## Exercise requirements
The task calls for the lines below from the line with "Trp95Val removes a" to the line with "Phe33His with target Leu60, Ser82 and Ala86.", both ends included, copied exactly, without any pictures.

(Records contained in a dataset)
☆ ☆ ☆ ☆
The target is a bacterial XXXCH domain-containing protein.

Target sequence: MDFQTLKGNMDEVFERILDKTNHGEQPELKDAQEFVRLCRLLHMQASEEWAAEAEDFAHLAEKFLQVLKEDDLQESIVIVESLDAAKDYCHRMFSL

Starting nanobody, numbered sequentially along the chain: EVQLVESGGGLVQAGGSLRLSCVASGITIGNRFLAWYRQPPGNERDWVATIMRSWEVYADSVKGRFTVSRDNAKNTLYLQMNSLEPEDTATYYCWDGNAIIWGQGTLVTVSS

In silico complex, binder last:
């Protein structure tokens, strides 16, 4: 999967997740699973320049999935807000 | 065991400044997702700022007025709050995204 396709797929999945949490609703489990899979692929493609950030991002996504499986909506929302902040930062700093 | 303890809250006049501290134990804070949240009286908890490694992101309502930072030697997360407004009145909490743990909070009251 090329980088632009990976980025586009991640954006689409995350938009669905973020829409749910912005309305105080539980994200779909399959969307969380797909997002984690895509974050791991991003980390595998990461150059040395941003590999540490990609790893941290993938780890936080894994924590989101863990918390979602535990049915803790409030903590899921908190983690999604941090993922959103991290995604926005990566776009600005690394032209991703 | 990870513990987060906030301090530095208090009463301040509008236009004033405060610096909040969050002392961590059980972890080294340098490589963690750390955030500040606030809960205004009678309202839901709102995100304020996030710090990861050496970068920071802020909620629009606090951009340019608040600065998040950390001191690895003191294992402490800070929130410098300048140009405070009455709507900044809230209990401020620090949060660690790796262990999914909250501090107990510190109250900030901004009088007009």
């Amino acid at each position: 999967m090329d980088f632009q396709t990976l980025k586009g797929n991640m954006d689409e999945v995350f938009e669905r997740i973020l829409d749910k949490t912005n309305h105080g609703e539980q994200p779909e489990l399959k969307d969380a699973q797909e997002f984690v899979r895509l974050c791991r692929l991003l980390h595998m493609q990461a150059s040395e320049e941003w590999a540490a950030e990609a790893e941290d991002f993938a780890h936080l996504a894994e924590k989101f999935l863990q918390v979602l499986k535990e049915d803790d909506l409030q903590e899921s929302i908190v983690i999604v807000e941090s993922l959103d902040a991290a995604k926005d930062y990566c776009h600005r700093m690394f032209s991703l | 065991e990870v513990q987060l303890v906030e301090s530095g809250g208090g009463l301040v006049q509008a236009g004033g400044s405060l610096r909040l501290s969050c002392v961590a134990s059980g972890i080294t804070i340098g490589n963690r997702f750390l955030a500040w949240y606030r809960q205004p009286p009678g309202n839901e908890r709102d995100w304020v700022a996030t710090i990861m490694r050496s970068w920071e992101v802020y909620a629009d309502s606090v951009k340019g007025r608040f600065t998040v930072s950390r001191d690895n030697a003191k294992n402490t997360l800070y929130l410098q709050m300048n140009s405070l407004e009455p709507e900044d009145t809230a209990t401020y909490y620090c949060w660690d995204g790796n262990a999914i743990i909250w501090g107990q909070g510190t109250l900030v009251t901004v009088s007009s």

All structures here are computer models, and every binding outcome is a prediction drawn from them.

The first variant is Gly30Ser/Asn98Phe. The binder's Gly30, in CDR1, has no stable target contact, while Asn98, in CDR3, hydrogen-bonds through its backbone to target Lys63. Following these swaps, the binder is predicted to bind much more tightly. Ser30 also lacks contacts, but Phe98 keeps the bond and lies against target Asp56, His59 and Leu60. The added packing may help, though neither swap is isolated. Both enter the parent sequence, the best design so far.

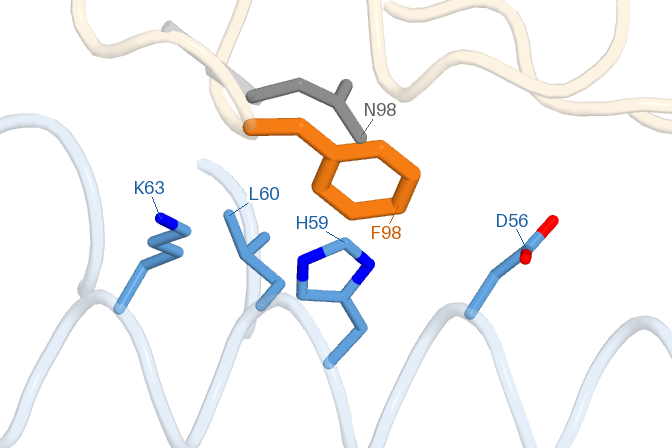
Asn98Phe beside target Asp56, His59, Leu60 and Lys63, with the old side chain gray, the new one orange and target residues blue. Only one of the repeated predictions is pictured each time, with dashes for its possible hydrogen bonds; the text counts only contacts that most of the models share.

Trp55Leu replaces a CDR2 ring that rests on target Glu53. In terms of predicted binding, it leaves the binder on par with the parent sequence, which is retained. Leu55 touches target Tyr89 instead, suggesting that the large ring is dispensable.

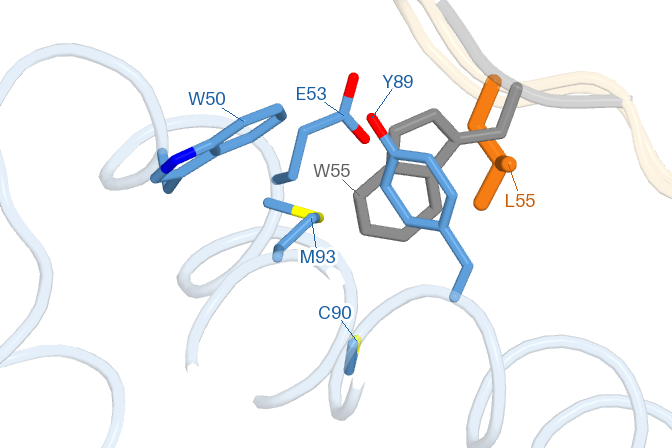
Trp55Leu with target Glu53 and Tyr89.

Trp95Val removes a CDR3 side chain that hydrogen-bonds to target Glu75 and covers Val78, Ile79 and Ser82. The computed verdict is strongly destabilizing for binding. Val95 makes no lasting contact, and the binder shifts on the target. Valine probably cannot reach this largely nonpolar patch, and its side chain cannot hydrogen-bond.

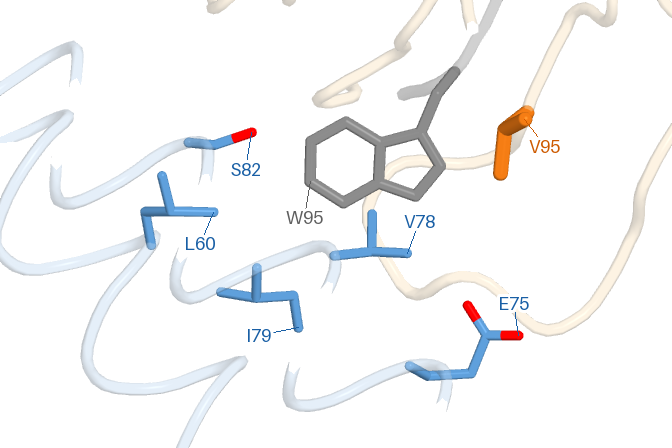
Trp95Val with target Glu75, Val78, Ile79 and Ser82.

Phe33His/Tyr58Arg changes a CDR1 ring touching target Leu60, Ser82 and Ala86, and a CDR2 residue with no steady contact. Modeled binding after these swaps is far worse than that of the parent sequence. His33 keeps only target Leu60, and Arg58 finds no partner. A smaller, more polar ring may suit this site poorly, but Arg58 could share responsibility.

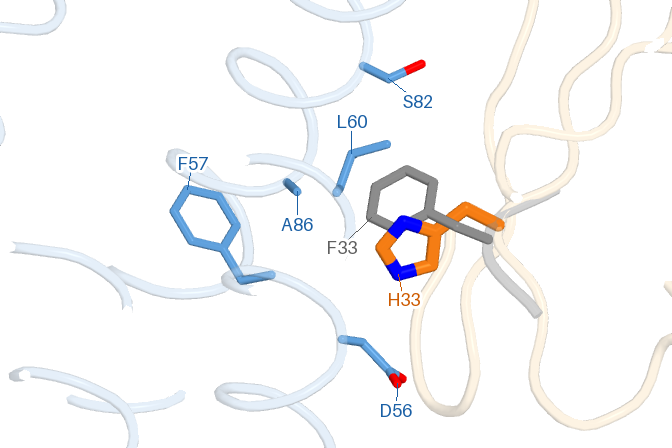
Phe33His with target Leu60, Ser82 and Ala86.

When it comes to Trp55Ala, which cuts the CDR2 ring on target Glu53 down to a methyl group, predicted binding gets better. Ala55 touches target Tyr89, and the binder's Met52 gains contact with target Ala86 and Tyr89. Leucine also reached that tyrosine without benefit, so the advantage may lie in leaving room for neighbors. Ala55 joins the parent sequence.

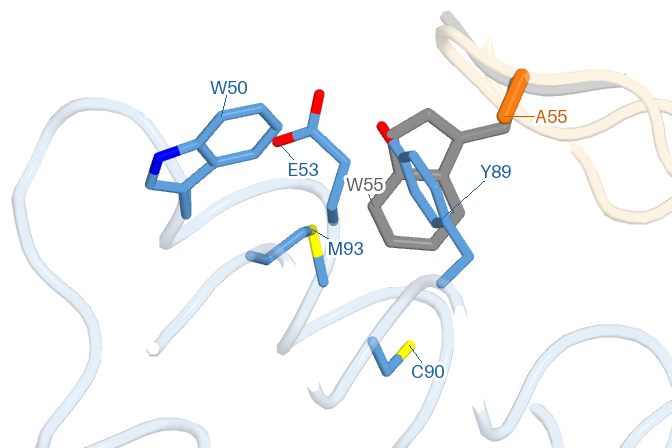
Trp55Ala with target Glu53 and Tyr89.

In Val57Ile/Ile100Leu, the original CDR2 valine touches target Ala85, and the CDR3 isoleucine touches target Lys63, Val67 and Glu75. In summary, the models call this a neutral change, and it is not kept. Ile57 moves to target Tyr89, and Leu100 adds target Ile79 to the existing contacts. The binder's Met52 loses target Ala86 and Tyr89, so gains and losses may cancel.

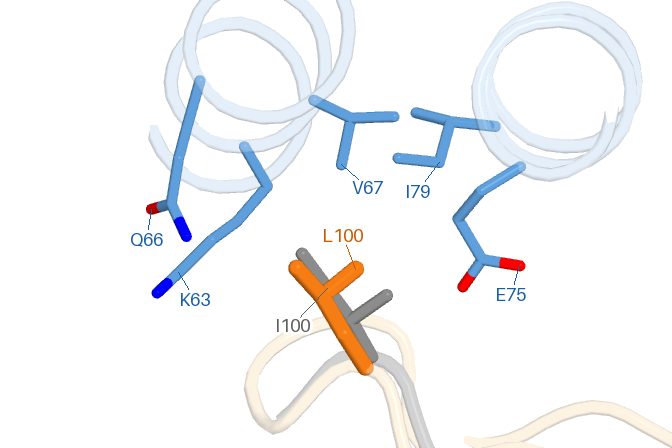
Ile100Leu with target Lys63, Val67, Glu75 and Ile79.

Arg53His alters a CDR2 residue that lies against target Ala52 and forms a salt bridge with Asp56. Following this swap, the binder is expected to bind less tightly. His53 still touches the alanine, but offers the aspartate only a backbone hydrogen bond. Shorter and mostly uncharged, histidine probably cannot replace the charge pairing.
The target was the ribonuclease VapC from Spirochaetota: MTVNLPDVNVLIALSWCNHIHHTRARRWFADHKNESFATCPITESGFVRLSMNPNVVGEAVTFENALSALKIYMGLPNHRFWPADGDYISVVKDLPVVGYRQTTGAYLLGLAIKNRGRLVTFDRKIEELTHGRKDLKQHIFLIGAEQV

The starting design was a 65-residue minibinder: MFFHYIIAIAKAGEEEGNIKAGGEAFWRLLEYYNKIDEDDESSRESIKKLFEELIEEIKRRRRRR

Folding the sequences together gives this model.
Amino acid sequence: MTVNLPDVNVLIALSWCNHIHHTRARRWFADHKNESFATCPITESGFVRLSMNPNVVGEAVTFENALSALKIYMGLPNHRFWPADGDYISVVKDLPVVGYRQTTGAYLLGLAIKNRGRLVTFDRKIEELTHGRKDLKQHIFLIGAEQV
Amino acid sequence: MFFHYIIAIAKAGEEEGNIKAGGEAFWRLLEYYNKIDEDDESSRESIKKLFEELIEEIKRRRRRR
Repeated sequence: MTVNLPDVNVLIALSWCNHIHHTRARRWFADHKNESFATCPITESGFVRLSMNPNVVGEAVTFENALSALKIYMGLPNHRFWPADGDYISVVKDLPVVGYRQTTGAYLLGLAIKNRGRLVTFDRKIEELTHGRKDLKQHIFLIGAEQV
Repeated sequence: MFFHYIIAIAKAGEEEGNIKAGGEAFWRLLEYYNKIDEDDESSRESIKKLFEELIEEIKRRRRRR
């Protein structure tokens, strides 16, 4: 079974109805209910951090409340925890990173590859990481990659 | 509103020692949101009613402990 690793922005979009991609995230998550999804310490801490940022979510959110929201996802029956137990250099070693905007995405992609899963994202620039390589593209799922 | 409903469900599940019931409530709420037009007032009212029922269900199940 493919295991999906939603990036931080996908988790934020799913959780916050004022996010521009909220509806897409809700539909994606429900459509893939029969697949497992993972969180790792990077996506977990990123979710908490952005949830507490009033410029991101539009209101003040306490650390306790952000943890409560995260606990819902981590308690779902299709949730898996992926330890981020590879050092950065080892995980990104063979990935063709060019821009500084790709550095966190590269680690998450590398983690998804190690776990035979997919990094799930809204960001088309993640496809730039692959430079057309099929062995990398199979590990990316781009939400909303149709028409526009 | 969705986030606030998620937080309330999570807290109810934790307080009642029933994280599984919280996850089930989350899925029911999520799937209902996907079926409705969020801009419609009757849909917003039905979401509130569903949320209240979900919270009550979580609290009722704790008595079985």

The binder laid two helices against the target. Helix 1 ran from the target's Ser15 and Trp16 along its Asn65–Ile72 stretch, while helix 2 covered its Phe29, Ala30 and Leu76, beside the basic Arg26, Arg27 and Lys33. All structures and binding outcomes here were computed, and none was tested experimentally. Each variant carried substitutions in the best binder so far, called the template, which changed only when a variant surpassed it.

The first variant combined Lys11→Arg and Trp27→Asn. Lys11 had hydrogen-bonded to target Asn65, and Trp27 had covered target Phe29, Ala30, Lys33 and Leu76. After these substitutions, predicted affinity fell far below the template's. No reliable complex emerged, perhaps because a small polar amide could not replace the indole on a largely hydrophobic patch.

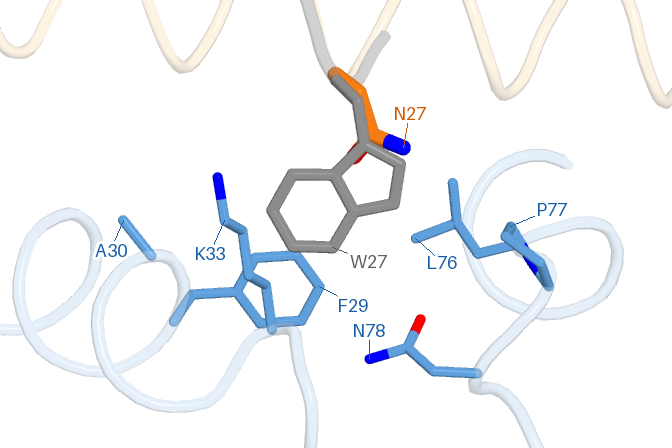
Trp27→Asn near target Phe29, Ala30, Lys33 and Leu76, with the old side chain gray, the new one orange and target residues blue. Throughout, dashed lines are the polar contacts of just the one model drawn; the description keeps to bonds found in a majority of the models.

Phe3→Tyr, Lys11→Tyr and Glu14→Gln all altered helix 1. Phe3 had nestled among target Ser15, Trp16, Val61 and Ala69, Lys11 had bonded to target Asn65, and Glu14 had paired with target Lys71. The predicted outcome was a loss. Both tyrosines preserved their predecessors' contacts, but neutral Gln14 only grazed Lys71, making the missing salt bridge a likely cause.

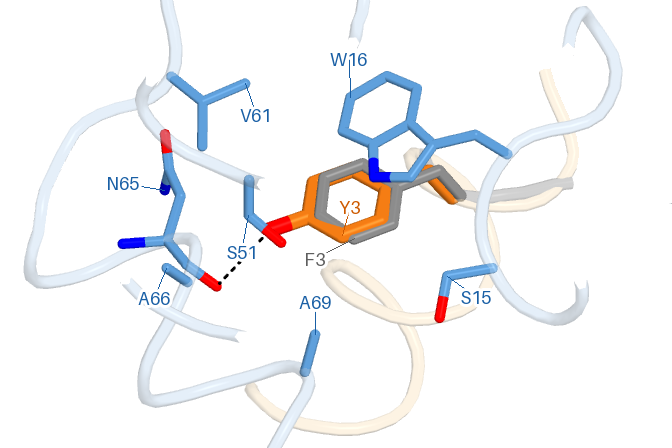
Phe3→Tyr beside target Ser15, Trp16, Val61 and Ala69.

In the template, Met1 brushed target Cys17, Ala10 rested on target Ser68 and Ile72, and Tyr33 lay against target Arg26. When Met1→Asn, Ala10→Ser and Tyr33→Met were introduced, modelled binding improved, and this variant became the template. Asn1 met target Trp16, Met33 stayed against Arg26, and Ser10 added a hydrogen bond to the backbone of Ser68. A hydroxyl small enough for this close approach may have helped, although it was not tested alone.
☆ ☆ ☆ ☆
## Task response
Trp95Val removes a CDR3 side chain that hydrogen-bonds to target Glu75 and covers Val78, Ile79 and Ser82. The computed verdict is strongly destabilizing for binding. Val95 makes no lasting contact, and the binder shifts on the target. Valine probably cannot reach this largely nonpolar patch, and its side chain cannot hydrogen-bond.

Trp95Val with target Glu75, Val78, Ile79 and Ser82.

Phe33His/Tyr58Arg changes a CDR1 ring touching target Leu60, Ser82 and Ala86, and a CDR2 residue with no steady contact. Modeled binding after these swaps is far worse than that of the parent sequence. His33 keeps only target Leu60, and Arg58 finds no partner. A smaller, more polar ring may suit this site poorly, but Arg58 could share responsibility.

Phe33His with target Leu60, Ser82 and Ala86.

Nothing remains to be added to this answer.